We agree with the reviewer that muscle physiology might be an important driver for this conserved kinematics, but also aerodynamic efficiency and maneuverability could be key aspects here. In our revised manuscript, we now discuss these three aspects in more detail (lines 762-775). Also, we here now also mention that we aim to address this outstanding question in future studies, by including muscle physiology in our animal flight studies, and by studying the aerodynamics and maneuver kinematic of hoverflies in more detail.

Moreover, in our revised introduction section, we now also mention explicitly that the capability for maintaining in-flight weight-support scales inversely with animal size, due to the negative isometric scaling of muscle force with body mass (line 52-56). Furthermore, we removed all statements that might suggest the opposite. We hope that these adjustments helped resolve the apparent conflict between our null hypotheses and general muscle scaling laws.

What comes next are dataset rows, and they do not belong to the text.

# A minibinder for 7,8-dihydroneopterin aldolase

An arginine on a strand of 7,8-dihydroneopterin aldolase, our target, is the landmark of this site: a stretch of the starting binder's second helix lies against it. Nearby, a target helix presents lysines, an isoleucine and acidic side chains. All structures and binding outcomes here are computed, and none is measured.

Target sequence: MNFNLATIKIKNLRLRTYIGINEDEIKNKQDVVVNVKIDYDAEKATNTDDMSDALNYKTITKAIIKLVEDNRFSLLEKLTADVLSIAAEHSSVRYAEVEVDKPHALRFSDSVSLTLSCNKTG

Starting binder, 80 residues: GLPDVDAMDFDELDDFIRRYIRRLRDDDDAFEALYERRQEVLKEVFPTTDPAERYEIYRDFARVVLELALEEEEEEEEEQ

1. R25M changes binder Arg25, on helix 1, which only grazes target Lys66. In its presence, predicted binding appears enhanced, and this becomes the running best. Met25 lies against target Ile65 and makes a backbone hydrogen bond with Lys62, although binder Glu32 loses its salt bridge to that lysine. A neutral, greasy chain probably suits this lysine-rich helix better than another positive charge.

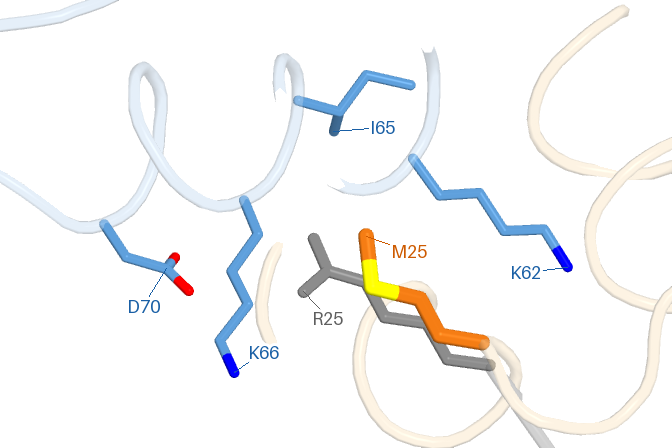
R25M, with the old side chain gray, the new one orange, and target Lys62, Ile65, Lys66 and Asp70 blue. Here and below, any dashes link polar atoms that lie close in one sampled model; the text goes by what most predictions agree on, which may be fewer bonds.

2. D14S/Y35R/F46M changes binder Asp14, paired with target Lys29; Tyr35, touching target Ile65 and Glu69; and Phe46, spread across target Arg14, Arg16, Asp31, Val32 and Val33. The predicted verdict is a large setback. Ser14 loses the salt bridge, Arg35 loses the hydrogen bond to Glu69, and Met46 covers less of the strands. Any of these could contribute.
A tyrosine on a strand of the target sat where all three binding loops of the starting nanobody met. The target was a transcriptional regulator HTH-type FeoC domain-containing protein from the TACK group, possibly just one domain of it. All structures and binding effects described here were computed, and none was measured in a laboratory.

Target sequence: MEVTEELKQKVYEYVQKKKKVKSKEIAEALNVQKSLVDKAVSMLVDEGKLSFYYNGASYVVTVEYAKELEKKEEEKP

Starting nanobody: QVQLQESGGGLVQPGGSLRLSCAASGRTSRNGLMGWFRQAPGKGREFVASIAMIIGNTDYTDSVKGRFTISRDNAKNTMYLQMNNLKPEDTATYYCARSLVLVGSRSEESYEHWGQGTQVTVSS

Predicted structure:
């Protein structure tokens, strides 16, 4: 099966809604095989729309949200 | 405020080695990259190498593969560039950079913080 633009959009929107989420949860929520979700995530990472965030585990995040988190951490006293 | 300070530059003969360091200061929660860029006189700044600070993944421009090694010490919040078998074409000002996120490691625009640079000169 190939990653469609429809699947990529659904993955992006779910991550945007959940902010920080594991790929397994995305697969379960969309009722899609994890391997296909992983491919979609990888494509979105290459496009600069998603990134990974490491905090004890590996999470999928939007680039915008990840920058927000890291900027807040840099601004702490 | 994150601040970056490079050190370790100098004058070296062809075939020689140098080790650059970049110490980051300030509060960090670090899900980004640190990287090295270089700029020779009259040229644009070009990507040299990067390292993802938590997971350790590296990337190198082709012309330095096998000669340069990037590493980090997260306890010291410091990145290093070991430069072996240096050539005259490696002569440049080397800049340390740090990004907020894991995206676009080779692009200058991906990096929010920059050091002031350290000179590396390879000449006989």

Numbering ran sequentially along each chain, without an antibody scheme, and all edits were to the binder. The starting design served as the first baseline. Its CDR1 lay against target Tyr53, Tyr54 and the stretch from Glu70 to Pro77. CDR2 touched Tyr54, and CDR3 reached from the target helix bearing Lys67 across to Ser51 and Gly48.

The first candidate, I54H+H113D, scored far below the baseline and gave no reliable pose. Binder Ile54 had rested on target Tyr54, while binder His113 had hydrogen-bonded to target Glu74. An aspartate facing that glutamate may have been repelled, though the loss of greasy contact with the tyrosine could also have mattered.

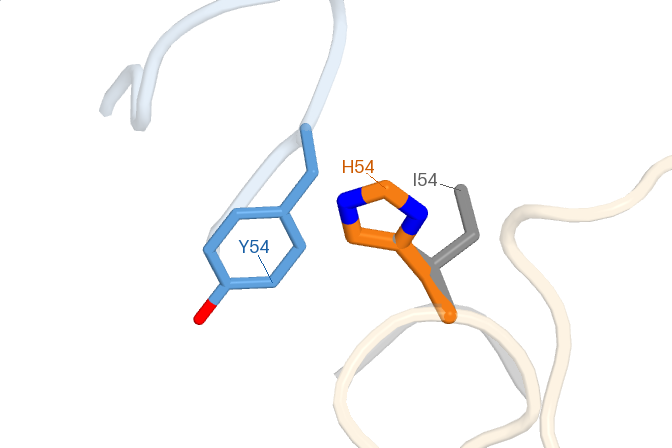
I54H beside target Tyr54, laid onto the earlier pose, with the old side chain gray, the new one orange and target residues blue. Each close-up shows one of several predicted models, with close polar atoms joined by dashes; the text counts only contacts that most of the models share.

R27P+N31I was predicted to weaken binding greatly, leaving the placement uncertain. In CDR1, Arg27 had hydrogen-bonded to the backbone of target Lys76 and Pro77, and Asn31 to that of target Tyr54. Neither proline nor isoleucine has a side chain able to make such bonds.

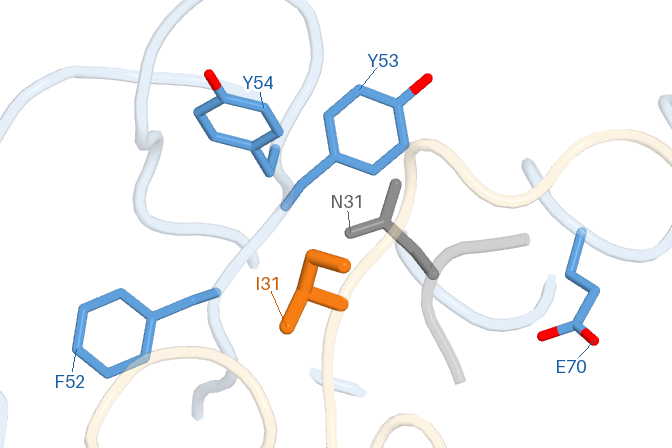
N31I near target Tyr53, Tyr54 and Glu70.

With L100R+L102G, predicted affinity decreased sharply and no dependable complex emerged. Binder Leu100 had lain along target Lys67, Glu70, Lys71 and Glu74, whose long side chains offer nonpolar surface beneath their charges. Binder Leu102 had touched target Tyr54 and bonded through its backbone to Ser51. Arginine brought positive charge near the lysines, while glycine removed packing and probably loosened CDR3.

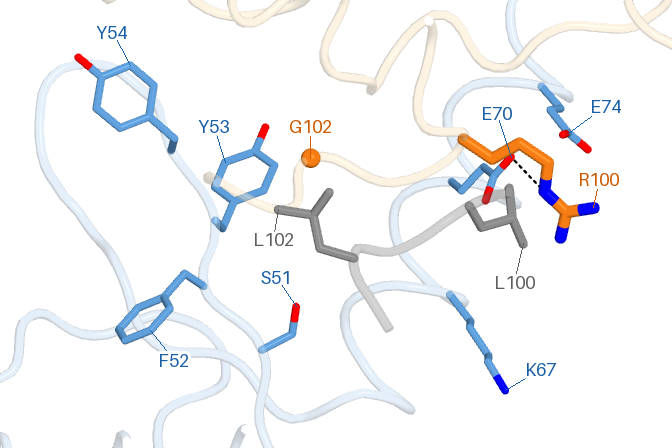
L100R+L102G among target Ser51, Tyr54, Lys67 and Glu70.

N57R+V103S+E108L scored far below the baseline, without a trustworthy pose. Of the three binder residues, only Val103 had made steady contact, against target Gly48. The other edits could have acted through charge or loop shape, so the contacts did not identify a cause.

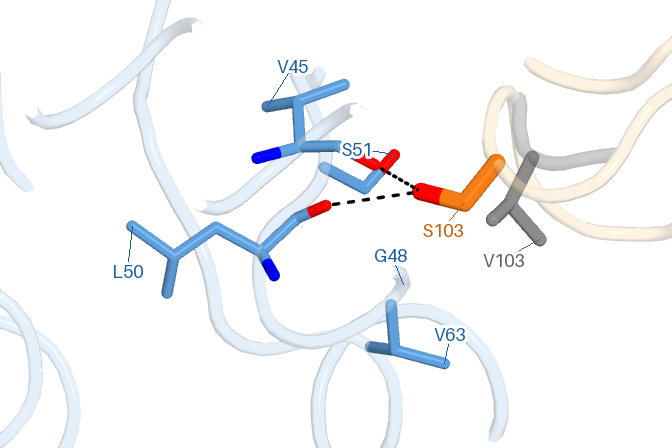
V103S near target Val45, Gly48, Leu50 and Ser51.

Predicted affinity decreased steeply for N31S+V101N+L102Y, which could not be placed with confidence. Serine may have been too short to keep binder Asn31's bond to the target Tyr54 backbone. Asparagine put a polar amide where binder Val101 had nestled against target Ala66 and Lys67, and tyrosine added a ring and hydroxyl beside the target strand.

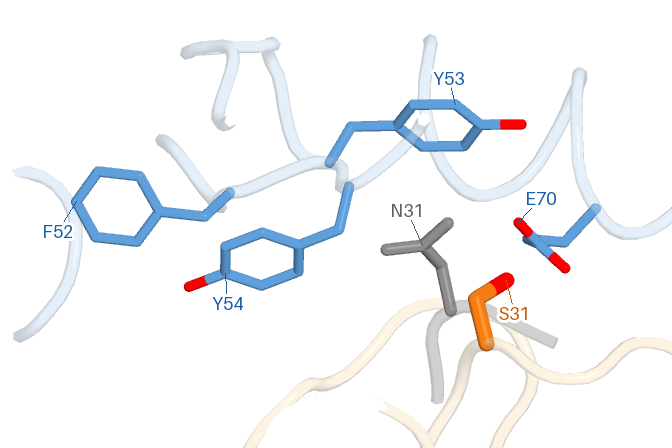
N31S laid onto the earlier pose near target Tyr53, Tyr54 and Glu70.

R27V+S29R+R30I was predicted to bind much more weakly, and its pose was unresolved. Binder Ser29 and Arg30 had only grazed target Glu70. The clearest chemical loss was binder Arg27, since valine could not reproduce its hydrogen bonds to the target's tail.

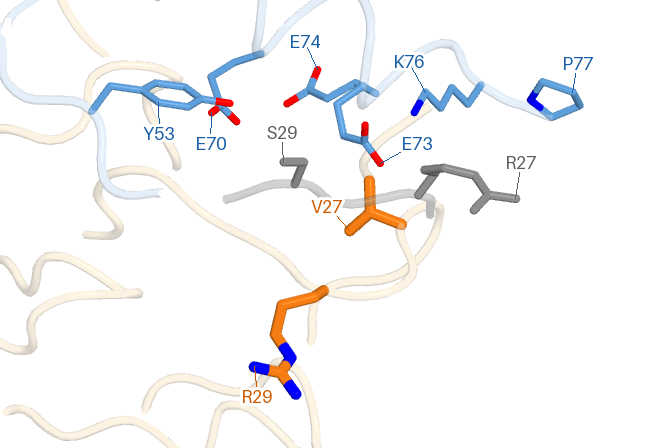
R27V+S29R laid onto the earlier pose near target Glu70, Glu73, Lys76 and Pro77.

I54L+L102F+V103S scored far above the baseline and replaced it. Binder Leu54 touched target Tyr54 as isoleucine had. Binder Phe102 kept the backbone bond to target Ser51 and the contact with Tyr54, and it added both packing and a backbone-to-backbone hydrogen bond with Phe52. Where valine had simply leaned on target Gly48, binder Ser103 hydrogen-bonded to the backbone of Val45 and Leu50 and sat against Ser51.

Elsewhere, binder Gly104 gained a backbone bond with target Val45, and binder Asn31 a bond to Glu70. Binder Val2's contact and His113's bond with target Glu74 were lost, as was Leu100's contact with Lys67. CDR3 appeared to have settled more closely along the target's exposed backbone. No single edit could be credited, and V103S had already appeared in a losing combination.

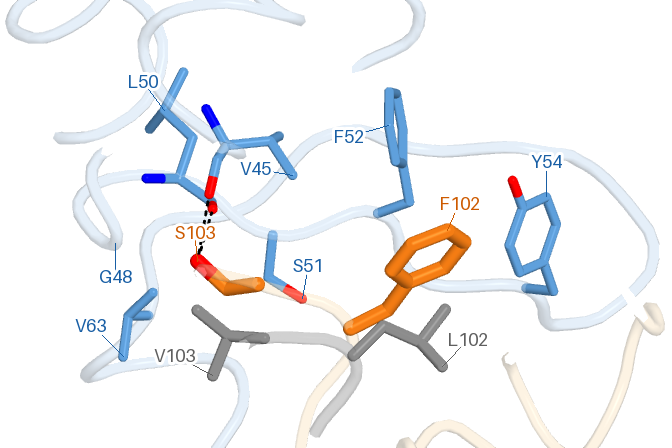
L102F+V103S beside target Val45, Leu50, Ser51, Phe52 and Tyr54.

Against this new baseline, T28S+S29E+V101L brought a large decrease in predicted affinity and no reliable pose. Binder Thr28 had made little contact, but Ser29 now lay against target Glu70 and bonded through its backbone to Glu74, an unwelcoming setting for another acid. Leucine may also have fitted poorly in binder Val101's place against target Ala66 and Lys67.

Finally, in the Discussion section (lines 770-775), we now more explicitly acknowledge that wing motion is ultimately driven by the flight motor musculature, and that a full biomechanical interpretation must consider the scaling of muscle mechanical input alongside wing kinematics and morphology. While we decided to keep the focus primarily on aerodynamic constraints in this study, we agree that future work integrating both aerodynamic and physiological scaling will be essential to fully resolve these contrasting perspectives.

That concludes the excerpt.